- Born: March 9, 1970 (age 55) Birmingham, Alabama
- Occupation: Technology Consultant
- Spouse(s): Tracy Lambert (née Sanders), born July 27, 1972, couple married April 4th, 1991
- Website: www.VoteLambert.org

= Paul Lambert (TV personality) =

Paul Anthony Lambert (born March 9, 1970), an Alabama native, is best known as "Engineer Ed" in the children's television show, "Fun Junction Depot". Currently, he works as technology consultant and small business owner, specializing in mobile television production.

Lambert, who resides in Maylene, AL, is married to Tracy Sanders Lambert, of Birmingham, Alabama, and is the father of 14 children.
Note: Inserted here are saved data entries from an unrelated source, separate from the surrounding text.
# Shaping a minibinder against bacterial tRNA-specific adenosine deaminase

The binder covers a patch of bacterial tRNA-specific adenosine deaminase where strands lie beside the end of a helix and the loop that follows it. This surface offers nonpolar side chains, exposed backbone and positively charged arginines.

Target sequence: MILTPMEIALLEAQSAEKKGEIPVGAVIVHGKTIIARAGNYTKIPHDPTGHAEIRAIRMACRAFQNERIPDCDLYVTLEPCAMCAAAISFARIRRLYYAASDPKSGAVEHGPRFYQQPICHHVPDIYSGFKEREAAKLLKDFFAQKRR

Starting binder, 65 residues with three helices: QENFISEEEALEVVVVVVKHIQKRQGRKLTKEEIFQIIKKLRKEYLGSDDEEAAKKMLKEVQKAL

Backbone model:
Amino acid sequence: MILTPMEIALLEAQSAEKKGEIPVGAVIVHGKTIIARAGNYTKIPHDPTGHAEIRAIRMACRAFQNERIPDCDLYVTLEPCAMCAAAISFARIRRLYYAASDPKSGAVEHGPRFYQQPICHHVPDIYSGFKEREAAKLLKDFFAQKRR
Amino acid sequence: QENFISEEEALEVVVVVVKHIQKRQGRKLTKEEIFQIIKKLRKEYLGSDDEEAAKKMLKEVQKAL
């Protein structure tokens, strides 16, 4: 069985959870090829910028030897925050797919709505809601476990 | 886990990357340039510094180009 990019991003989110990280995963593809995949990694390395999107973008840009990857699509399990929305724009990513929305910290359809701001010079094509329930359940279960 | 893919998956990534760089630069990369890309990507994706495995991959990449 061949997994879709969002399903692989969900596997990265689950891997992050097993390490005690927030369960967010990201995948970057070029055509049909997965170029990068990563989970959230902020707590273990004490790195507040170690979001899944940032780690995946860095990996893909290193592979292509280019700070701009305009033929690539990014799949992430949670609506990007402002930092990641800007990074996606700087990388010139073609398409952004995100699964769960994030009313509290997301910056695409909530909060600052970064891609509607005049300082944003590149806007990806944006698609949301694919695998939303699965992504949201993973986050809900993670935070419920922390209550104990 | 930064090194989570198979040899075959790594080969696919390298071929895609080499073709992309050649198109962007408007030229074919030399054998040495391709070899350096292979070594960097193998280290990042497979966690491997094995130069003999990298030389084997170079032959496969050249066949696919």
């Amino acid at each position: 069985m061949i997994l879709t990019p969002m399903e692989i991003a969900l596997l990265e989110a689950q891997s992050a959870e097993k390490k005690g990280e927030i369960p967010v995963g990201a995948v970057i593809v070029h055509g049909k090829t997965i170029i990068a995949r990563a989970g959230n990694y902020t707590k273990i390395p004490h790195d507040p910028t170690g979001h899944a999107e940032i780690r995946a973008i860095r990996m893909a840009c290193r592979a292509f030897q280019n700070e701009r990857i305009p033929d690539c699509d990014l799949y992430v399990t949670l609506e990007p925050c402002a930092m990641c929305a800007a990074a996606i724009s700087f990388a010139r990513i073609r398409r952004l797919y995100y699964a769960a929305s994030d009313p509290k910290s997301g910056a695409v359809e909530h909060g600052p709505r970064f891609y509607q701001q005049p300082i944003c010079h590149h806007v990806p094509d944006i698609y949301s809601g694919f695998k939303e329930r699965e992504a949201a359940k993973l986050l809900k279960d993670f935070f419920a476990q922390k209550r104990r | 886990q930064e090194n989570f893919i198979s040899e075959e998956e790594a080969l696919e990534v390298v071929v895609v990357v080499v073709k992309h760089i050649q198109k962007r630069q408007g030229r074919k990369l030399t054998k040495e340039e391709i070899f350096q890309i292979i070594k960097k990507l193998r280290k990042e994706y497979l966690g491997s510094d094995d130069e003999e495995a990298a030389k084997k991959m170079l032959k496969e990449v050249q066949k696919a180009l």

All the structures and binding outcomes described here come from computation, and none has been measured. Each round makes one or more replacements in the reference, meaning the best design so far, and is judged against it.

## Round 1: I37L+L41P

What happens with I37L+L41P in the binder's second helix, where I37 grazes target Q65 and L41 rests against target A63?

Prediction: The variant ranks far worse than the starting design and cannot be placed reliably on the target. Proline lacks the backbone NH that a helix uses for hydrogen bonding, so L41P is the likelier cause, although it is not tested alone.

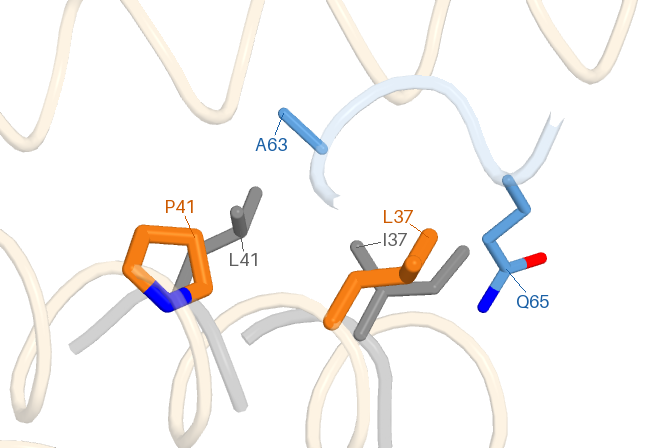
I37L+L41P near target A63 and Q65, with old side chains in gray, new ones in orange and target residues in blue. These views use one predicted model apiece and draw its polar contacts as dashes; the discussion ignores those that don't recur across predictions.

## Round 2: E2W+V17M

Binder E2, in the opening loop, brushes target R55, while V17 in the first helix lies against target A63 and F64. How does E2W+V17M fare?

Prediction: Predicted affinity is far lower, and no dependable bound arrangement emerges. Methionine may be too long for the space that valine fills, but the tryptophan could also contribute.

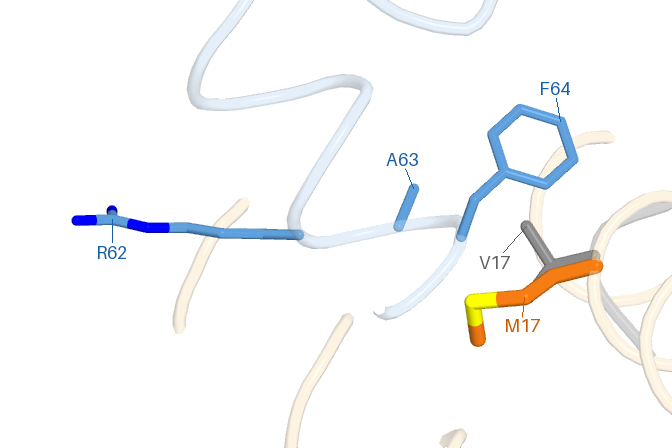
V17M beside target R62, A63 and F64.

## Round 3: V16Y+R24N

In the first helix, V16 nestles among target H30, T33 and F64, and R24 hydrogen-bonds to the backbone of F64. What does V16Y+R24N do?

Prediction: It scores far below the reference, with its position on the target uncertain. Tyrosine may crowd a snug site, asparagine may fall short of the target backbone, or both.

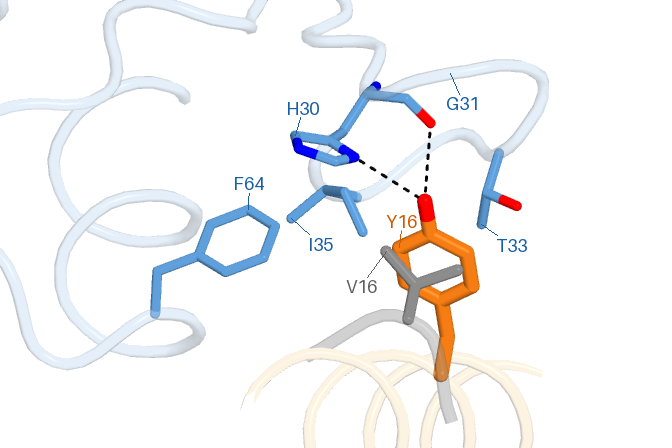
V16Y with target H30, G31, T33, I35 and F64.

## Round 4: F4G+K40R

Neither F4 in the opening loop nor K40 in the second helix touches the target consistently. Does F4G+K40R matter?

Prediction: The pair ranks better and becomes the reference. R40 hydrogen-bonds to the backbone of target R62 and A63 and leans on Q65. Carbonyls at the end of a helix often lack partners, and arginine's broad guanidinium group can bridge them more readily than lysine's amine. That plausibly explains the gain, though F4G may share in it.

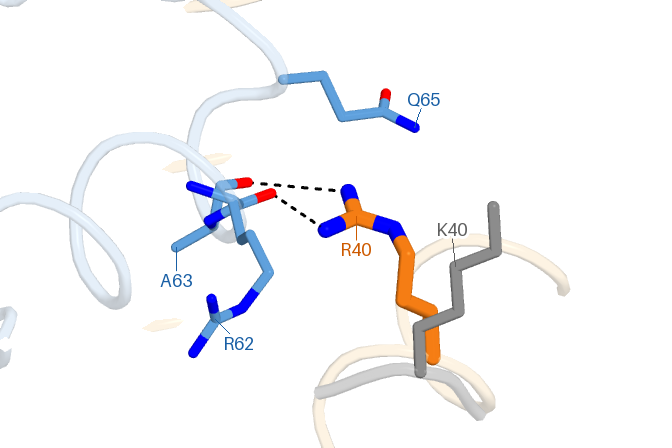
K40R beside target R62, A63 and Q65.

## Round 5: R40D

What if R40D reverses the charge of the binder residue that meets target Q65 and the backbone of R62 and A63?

Lambert announced plans to run in the 2010 election cycle for Alabama's 6th congressional district, US House of Representatives, against incumbent Spencer Bachus.

==Personal life==

Born and raised in Birmingham, Alabama, Lambert is the oldest child of Phillip Lambert and Opal Blackmon Lambert. He has one sibling, a younger brother, Dennis Lambert.

==Political aspirations==

In April 2009, Lambert announced his candidacy to run as a Republican for Alabama's Sixth Congressional District seat in the United States House of Representatives against nine-term incumbent Republican Spencer Bachus.